How to Automatically Tweet Using Buffer or Timely

Lately I’ve been reading my Twitter archives (courtesy of TweetBackup) dating back to Jan. 6, 2010, the main purpose being to cherry-pick my old tweets and time-release them into my live tweet stream.

This would of course integrate seamlessly with my live tweeting; I’m not a Twitter robot and never will be. I’m very serious about engaging with people in as sincere a manner possible.

So how would I automate those tweets? I’ve tried two ways.

Buffer

I could automate those tweets through Buffer, which every Twitter power user seems to be using these days. Buffer is cool. It analyzes your followers’ activity and automatically tweets during your followers’ various peak traffic times throughout the day. You just enter your updates into the queue and Buffer does the rest.
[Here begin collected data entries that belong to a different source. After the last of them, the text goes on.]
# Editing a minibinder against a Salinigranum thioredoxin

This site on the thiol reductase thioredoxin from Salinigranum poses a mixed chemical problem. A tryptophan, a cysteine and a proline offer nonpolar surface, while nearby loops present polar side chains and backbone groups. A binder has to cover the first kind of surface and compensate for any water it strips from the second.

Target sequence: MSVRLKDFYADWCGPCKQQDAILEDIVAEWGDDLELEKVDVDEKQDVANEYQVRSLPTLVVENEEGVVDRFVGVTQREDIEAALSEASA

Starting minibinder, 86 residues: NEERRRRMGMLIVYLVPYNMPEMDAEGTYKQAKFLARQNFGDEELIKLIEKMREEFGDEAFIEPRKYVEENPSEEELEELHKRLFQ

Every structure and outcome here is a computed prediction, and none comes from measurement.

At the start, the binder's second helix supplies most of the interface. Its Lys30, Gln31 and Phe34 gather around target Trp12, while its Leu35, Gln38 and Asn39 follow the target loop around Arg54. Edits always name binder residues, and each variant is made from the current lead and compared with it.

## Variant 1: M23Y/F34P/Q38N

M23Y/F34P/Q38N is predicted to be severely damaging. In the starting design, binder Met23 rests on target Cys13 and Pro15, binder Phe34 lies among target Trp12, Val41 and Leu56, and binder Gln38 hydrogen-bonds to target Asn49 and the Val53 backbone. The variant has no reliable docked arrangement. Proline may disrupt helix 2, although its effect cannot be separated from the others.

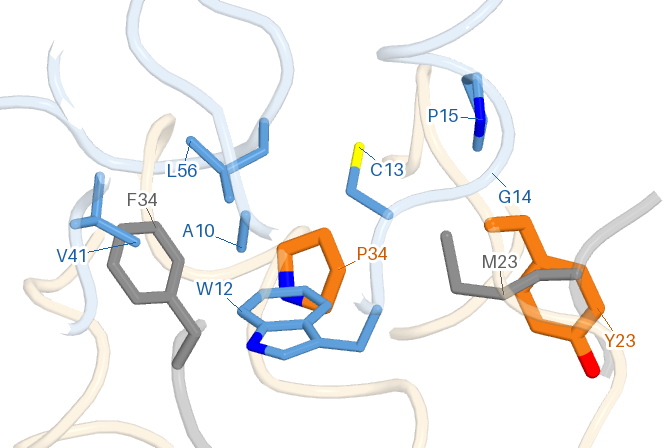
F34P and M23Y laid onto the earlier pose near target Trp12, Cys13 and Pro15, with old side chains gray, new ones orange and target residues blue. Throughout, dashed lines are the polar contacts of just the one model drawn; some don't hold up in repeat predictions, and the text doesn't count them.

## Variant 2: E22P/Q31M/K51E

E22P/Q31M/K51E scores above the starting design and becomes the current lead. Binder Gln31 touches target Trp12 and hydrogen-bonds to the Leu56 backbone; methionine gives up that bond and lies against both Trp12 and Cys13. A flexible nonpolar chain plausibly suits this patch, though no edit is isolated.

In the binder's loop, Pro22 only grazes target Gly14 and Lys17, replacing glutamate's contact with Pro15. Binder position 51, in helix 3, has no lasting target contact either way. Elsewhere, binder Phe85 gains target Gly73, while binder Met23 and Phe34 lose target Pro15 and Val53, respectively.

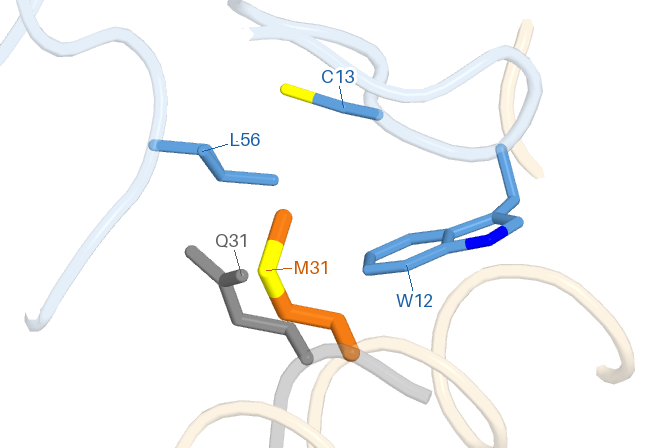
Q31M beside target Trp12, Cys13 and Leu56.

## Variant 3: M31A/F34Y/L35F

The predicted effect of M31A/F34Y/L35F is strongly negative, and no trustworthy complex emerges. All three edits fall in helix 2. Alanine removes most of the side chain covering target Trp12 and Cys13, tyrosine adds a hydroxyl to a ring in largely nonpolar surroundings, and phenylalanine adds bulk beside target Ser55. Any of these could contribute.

Buffer also lets you upload photos, works with Facebook too, has bit.ly integration, lets you collaborate with other users, and more. It integrates with HootSuite, SocialBro, ifttt, and other useful social media management interfaces.

Unfortch for Buffer, the free version lets you queue a mere 11 updates. And as I said, everyone seems to be using Buffer, so I figure more and more followers are going to start just ignoring anything that includes a buff.ly shortlink. Most people don’t want to interact with anything that could even be perceived as being a robot.

(Note: Buffer users should use the bit.ly shortlink integration feature; if you’re not using bit.ly, I recommend you get an account.)

Finally, maybe all the extra, paid whistles and bells on Buffer aren’t all that necessary.

Timely

UPDATE for Jan. 9, 2013: Time.ly has been discontinued. Use Buffer.

So I found a Buffer-like app called Timely. I don’t know whether Timely pre-dates Buffer, but it works great. It lets you queue 100 unlimited tweets, which is plenty for any person or organization just awesome. You can set the daily updates to 1, 3, 5, or 9. Just enter your updates and let Timely release them during your followers’ peak traffic times.

You can’t upload photos with Timely, but I’d venture to guess most followers don’t bother looking at photos on Twitter anyway — it’s an extra click-and-load just to see that the photo probably isn’t all that interesting.

Timely also integrates with Facebook and lets you collaborate with other users. It can email you weekly reports and shows you how far any retweets and mentions of your Timely posts may have traveled virally.

In short, Timely’s core feature set roughly coincides with Buffer’s.

Who Wins?

The two services are both great. Try both. Buffer has more features; I just prefer Timely. It’s clean and simple with an attractive interface, and it gets the job done with zero fanfare — and relatively unobtrusively.

Oh yes, and you get more bang for your zero bucks. #cheapskateFTW!